_Aim of the task:_ Set down exactly the lines of the listing below, please, beginning with the first and ending with the line that holds "The two are".
Start of Block
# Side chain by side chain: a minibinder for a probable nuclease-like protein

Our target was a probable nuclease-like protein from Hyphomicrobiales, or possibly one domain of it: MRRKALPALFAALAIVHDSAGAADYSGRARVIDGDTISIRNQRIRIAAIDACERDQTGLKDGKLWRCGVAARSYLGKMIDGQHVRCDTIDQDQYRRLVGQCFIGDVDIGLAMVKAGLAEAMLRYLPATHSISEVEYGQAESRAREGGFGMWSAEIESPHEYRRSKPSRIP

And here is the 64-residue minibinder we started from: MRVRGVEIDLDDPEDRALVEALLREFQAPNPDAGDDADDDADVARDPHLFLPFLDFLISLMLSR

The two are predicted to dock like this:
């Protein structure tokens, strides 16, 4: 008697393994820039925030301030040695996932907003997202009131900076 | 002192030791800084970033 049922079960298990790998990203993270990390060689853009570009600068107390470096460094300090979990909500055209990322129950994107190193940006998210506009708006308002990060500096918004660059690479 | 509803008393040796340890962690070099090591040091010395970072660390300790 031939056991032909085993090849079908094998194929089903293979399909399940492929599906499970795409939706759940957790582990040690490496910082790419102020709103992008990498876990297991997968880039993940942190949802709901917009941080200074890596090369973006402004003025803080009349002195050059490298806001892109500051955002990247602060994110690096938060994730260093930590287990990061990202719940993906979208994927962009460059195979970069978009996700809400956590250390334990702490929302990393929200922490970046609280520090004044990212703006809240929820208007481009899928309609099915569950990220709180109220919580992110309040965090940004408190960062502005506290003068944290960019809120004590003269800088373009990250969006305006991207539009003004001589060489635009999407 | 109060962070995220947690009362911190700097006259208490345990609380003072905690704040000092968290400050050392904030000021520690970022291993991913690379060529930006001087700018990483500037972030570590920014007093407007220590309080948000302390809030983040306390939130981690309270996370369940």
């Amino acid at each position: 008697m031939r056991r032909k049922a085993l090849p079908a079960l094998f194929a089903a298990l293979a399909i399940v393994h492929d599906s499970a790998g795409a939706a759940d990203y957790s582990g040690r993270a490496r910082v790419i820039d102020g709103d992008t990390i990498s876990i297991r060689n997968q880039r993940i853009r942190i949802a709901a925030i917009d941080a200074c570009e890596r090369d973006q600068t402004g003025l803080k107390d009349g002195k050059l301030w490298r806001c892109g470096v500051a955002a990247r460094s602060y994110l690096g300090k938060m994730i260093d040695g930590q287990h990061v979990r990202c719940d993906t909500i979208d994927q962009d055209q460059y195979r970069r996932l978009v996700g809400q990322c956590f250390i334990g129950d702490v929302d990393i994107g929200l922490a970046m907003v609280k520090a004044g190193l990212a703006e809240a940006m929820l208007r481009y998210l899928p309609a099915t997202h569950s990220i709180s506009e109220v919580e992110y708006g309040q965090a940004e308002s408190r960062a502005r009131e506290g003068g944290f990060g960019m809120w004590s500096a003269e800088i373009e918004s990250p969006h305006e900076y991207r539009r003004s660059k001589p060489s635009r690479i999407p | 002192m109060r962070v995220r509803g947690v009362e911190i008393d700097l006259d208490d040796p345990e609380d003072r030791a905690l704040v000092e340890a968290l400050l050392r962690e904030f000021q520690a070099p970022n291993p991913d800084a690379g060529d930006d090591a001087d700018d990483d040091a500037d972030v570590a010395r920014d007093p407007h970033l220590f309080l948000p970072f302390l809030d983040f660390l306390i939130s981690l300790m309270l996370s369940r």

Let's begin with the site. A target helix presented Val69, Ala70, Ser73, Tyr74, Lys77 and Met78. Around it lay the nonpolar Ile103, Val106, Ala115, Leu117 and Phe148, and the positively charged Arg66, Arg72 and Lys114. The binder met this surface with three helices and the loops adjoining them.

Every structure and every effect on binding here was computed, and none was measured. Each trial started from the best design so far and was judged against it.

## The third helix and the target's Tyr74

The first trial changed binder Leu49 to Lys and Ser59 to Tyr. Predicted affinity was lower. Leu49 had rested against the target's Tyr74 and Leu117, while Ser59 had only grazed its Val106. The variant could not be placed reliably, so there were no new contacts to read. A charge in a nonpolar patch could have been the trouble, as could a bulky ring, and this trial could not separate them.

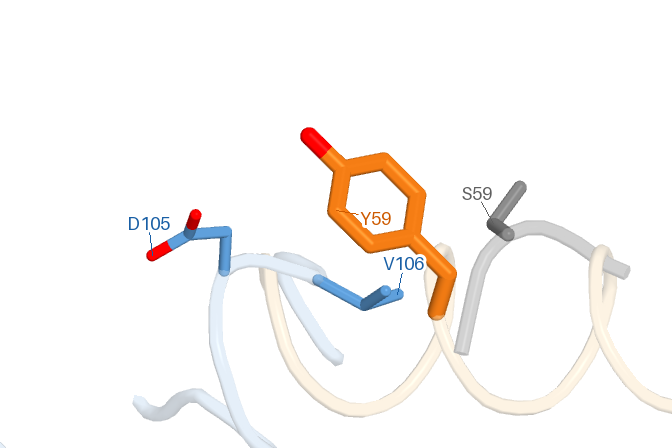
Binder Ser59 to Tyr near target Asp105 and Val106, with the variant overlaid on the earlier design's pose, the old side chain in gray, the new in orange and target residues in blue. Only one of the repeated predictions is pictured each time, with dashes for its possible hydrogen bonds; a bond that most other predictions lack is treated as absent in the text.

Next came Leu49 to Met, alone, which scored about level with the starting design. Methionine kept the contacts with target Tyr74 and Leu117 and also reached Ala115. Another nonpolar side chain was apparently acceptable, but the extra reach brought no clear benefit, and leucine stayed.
End of Block
_Answer section:_
# Side chain by side chain: a minibinder for a probable nuclease-like protein

Our target was a probable nuclease-like protein from Hyphomicrobiales, or possibly one domain of it: MRRKALPALFAALAIVHDSAGAADYSGRARVIDGDTISIRNQRIRIAAIDACERDQTGLKDGKLWRCGVAARSYLGKMIDGQHVRCDTIDQDQYRRLVGQCFIGDVDIGLAMVKAGLAEAMLRYLPATHSISEVEYGQAESRAREGGFGMWSAEIESPHEYRRSKPSRIP

And here is the 64-residue minibinder we started from: MRVRGVEIDLDDPEDRALVEALLREFQAPNPDAGDDADDDADVARDPHLFLPFLDFLISLMLSR

The two are predicted to dock like this:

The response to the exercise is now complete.